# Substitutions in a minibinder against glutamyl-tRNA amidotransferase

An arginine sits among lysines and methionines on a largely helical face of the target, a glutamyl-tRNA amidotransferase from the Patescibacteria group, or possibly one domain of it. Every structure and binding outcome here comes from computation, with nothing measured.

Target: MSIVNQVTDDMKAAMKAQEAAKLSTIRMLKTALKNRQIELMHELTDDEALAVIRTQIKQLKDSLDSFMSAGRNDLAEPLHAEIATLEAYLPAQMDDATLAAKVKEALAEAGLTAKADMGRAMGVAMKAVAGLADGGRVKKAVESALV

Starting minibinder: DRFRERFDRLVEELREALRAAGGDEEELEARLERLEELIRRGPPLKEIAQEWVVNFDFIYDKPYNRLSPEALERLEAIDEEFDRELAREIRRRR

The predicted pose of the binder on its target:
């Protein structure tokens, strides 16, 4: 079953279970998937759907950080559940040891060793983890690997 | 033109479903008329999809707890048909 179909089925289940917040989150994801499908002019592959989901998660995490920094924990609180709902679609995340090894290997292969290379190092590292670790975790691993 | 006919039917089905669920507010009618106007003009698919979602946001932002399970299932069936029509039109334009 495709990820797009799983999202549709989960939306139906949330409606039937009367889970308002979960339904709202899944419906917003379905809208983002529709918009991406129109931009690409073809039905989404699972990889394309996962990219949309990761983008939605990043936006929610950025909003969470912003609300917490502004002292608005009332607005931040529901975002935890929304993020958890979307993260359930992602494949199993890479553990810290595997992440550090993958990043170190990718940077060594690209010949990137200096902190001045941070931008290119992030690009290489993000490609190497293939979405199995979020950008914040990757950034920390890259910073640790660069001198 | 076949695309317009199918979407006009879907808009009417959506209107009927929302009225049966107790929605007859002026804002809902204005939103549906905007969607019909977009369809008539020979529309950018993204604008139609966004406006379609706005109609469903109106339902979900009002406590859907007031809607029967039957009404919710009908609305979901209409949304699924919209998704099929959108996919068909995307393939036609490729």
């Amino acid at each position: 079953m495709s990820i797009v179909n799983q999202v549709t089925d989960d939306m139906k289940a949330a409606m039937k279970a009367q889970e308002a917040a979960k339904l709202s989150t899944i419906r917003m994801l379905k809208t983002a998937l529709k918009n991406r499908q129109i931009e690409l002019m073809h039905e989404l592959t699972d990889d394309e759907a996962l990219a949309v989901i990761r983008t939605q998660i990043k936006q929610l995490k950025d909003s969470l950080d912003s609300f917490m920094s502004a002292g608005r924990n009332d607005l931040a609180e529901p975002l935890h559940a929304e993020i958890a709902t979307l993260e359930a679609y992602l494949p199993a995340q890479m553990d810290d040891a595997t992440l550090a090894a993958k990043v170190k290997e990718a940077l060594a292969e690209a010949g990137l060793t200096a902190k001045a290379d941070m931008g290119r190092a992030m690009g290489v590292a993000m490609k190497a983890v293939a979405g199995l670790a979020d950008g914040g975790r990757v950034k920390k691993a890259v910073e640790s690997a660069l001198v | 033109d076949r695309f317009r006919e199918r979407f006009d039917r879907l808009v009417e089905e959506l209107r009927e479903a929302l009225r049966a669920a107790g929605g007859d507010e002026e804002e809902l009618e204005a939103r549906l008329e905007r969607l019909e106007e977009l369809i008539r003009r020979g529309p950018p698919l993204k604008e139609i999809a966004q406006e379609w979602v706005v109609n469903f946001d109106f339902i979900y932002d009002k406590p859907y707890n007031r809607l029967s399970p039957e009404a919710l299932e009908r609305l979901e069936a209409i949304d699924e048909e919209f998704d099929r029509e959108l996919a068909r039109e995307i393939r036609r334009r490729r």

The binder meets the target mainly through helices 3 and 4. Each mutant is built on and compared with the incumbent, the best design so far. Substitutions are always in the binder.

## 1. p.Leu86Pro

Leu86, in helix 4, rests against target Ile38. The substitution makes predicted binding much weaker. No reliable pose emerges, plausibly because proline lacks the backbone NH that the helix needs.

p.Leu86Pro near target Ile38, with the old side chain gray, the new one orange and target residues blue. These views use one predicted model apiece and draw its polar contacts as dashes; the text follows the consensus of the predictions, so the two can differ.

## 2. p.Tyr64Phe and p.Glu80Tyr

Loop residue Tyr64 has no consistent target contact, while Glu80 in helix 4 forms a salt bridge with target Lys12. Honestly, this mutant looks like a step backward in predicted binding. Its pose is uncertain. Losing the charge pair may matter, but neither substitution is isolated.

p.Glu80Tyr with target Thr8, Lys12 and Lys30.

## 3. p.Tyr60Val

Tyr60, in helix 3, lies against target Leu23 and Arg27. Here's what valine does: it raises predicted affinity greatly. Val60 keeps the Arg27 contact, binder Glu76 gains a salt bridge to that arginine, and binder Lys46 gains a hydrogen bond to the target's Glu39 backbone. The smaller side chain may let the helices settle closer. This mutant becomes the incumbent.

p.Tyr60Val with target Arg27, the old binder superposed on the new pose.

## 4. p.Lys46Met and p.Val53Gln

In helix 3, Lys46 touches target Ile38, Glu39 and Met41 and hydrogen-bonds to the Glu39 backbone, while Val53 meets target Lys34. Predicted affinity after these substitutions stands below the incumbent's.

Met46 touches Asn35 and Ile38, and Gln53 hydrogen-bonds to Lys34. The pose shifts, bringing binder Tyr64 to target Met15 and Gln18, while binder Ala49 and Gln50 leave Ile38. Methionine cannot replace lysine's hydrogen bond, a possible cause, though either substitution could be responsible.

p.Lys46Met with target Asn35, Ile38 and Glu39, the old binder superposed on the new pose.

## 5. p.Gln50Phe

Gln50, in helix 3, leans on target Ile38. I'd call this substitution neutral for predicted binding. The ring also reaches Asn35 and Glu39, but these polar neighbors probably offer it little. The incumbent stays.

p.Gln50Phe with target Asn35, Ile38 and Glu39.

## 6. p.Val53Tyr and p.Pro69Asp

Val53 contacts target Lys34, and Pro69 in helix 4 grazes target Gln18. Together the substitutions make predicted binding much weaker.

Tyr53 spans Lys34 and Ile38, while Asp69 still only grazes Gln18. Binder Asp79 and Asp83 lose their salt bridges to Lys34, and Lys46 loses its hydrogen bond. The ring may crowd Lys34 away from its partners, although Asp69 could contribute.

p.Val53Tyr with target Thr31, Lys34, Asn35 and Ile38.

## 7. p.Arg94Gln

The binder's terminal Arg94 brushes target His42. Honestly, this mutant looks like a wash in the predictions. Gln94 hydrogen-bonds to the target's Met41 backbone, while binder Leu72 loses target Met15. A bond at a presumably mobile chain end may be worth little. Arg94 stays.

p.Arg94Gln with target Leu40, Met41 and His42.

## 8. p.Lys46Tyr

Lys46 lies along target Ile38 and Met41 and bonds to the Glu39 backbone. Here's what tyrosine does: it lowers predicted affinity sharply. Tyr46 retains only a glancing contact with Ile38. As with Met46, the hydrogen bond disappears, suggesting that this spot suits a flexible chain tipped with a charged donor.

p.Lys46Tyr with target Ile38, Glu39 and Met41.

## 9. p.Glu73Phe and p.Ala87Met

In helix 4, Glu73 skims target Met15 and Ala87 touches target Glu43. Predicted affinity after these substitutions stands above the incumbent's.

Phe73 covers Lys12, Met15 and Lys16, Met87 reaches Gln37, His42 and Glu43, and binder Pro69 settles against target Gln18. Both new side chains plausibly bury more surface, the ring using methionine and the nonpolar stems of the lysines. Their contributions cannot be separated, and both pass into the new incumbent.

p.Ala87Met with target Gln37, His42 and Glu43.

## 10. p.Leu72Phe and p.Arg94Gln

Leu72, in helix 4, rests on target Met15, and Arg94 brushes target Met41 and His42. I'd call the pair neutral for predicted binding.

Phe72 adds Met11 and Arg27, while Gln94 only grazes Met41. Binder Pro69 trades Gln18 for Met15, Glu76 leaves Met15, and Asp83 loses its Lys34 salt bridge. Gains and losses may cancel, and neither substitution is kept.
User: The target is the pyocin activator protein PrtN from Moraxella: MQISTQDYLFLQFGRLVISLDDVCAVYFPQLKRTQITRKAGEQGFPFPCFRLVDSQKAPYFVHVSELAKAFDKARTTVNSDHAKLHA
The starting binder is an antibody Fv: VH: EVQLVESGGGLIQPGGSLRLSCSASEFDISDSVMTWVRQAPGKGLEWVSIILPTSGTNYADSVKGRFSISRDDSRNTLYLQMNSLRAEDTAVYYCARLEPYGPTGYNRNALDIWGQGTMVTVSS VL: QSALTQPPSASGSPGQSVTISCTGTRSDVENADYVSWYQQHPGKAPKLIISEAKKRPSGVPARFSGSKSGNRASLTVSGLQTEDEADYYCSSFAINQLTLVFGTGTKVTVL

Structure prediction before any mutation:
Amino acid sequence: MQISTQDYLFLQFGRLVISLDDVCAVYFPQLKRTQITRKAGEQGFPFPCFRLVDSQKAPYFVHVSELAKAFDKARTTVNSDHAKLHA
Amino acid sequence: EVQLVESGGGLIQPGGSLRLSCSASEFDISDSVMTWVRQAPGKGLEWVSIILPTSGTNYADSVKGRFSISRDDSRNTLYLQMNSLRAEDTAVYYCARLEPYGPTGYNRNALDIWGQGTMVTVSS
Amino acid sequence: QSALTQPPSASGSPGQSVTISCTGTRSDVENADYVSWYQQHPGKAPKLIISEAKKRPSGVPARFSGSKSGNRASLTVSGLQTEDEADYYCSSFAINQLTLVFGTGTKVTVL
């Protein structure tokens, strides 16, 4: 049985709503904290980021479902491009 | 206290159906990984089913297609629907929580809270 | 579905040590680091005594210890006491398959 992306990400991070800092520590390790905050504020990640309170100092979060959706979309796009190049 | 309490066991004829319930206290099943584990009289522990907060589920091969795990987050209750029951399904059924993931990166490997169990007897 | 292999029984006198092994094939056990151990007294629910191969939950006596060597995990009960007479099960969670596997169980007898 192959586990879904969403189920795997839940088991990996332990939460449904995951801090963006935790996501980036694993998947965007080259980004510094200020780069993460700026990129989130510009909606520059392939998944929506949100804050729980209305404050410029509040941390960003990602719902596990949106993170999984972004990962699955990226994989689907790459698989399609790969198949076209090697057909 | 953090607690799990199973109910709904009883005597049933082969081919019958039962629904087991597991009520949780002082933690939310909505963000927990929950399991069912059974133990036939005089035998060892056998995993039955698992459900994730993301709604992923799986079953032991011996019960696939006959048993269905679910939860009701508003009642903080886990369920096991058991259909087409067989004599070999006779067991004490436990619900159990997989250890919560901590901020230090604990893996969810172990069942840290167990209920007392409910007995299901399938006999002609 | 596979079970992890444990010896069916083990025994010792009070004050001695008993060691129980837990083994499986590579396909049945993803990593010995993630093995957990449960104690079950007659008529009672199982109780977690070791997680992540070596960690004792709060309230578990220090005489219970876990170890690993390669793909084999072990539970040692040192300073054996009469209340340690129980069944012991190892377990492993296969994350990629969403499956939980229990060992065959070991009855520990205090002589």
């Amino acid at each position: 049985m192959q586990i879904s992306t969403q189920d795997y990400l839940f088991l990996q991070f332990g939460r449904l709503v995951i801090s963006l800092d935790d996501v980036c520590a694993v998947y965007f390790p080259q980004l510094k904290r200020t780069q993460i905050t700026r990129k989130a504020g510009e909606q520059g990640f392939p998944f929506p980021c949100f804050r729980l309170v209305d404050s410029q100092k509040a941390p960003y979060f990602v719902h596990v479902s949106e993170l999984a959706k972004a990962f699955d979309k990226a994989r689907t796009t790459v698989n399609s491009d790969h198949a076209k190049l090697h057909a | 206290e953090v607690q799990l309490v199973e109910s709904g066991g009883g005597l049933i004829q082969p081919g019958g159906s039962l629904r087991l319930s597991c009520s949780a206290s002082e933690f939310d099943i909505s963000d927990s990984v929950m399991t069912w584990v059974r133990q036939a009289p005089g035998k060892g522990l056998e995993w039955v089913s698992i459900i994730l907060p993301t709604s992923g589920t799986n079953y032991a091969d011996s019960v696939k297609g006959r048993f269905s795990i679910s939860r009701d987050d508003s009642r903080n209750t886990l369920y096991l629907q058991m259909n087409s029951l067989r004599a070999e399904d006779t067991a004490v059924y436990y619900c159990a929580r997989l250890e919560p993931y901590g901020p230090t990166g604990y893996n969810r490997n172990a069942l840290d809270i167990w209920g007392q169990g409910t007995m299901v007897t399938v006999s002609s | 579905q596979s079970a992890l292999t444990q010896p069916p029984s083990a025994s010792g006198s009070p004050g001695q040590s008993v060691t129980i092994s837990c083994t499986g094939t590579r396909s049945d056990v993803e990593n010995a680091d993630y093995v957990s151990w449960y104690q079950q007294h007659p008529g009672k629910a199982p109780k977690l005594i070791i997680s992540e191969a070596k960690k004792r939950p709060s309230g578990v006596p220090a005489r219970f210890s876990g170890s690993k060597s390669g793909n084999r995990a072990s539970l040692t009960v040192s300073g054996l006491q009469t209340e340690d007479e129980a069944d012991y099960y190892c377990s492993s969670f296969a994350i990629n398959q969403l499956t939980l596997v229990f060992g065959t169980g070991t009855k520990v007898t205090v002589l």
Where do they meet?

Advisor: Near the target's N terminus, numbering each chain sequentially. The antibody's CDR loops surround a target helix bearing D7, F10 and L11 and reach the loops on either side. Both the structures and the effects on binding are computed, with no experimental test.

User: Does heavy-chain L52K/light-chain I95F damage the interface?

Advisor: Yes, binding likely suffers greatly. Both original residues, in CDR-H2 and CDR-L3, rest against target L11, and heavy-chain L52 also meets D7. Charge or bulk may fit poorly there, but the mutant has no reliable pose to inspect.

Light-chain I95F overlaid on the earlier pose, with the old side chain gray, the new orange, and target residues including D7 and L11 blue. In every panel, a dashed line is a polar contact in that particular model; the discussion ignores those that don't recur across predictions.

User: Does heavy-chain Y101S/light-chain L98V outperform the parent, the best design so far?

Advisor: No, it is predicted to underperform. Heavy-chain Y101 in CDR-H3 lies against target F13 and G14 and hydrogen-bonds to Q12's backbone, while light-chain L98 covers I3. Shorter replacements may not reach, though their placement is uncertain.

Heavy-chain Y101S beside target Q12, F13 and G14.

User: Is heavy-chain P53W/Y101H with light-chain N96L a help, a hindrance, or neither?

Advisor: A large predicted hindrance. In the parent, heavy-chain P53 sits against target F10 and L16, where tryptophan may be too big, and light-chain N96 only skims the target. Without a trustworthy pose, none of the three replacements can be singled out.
---
WORK ORDER -
Reproduce the records above exactly, from the first line through the line containing "The predicted pose", and output nothing else.

RESULT OF THE EXERCISE -
# Substitutions in a minibinder against glutamyl-tRNA amidotransferase

An arginine sits among lysines and methionines on a largely helical face of the target, a glutamyl-tRNA amidotransferase from the Patescibacteria group, or possibly one domain of it. Every structure and binding outcome here comes from computation, with nothing measured.

Target: MSIVNQVTDDMKAAMKAQEAAKLSTIRMLKTALKNRQIELMHELTDDEALAVIRTQIKQLKDSLDSFMSAGRNDLAEPLHAEIATLEAYLPAQMDDATLAAKVKEALAEAGLTAKADMGRAMGVAMKAVAGLADGGRVKKAVESALV

Starting minibinder: DRFRERFDRLVEELREALRAAGGDEEELEARLERLEELIRRGPPLKEIAQEWVVNFDFIYDKPYNRLSPEALERLEAIDEEFDRELAREIRRRR

The predicted pose of the binder on its target:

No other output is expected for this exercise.